■ Exercise description
The line containing "This is the" marks the end, so write out exactly every line from the top of the entries below through that one.

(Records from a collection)
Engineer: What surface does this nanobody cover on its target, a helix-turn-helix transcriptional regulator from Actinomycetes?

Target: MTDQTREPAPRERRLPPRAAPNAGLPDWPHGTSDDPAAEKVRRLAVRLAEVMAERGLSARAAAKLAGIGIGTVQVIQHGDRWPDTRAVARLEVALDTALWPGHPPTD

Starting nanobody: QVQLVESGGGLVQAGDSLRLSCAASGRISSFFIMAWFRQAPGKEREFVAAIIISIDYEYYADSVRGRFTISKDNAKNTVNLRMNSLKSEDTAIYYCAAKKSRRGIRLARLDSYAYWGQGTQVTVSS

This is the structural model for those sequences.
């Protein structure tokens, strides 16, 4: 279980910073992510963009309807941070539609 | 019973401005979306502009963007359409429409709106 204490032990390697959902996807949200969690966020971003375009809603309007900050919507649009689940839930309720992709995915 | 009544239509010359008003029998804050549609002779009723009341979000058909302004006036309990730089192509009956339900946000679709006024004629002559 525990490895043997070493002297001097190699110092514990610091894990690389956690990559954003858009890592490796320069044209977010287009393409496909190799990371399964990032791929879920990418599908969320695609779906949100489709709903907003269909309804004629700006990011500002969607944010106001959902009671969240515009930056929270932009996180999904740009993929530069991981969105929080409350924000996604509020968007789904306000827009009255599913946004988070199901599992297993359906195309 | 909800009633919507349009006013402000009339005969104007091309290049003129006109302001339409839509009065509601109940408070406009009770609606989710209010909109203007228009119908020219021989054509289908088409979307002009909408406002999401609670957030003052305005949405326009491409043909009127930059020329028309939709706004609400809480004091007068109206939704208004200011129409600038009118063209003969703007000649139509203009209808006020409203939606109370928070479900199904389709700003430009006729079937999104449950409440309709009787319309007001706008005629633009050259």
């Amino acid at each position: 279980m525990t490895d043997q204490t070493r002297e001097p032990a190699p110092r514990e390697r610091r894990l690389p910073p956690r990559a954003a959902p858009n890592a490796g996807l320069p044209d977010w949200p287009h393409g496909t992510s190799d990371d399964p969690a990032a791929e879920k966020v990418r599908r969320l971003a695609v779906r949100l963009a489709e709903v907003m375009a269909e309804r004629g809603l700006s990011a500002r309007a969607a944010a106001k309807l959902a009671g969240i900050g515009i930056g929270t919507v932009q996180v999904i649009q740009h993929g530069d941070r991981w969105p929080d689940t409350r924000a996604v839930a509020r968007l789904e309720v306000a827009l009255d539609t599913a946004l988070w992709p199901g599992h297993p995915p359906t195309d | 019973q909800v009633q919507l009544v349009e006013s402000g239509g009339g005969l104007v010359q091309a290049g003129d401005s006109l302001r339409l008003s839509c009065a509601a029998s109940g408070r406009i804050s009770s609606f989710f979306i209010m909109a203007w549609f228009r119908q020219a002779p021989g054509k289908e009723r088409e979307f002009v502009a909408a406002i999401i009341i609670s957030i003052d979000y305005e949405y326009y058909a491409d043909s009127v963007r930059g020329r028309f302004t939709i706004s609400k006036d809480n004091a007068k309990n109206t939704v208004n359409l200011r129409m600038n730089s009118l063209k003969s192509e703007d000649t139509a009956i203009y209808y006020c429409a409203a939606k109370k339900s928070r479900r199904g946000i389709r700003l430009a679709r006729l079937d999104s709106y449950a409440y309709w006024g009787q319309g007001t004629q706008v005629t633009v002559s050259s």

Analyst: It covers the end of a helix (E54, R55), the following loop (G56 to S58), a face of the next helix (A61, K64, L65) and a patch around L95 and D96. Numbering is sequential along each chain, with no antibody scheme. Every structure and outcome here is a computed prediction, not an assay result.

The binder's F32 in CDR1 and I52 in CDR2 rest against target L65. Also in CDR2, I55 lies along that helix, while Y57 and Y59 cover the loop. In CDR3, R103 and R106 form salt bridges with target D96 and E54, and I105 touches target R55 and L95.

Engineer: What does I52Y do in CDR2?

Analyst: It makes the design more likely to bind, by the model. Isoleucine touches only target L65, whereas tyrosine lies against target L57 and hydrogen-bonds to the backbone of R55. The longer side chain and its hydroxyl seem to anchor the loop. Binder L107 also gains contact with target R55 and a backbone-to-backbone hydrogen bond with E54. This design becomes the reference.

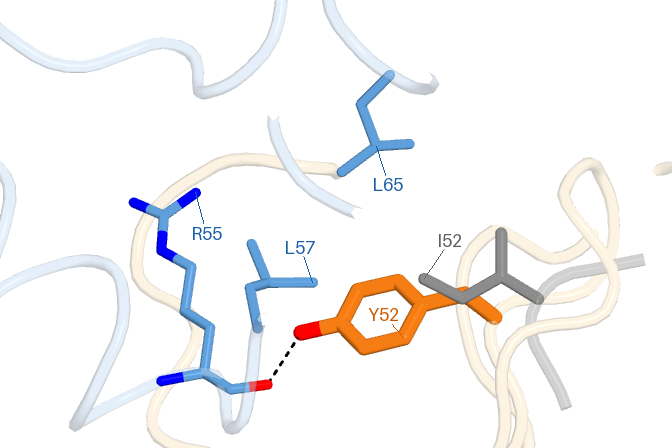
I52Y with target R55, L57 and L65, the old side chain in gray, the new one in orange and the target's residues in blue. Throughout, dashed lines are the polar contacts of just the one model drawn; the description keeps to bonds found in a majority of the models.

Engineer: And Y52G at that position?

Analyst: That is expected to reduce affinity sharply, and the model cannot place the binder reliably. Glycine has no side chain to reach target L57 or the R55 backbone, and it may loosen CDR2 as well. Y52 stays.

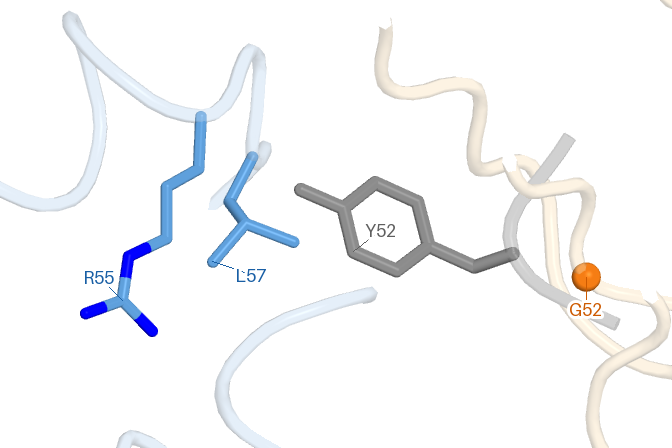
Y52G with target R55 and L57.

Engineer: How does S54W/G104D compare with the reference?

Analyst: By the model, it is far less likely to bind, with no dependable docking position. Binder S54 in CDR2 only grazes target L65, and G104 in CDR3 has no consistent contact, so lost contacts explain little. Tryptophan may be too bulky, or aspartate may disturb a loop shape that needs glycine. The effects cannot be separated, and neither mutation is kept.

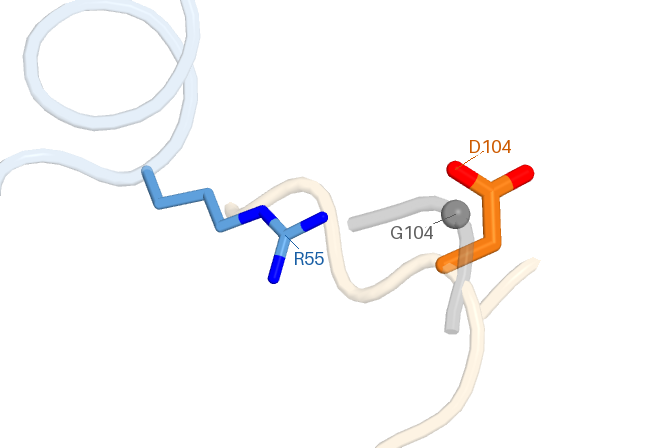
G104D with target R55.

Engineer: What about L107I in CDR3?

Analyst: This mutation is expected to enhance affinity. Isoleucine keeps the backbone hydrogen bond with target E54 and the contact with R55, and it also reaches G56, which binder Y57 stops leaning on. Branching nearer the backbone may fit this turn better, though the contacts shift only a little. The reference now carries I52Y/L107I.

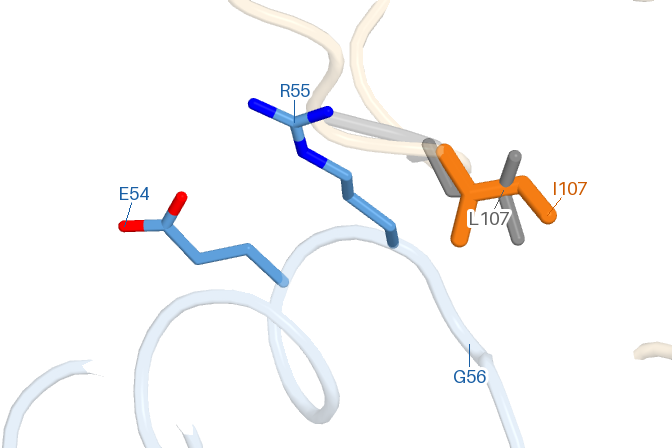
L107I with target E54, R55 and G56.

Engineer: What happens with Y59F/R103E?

■ Task output
Engineer: What surface does this nanobody cover on its target, a helix-turn-helix transcriptional regulator from Actinomycetes?

Target: MTDQTREPAPRERRLPPRAAPNAGLPDWPHGTSDDPAAEKVRRLAVRLAEVMAERGLSARAAAKLAGIGIGTVQVIQHGDRWPDTRAVARLEVALDTALWPGHPPTD

Starting nanobody: QVQLVESGGGLVQAGDSLRLSCAASGRISSFFIMAWFRQAPGKEREFVAAIIISIDYEYYADSVRGRFTISKDNAKNTVNLRMNSLKSEDTAIYYCAAKKSRRGIRLARLDSYAYWGQGTQVTVSS

This is the structural model for those sequences.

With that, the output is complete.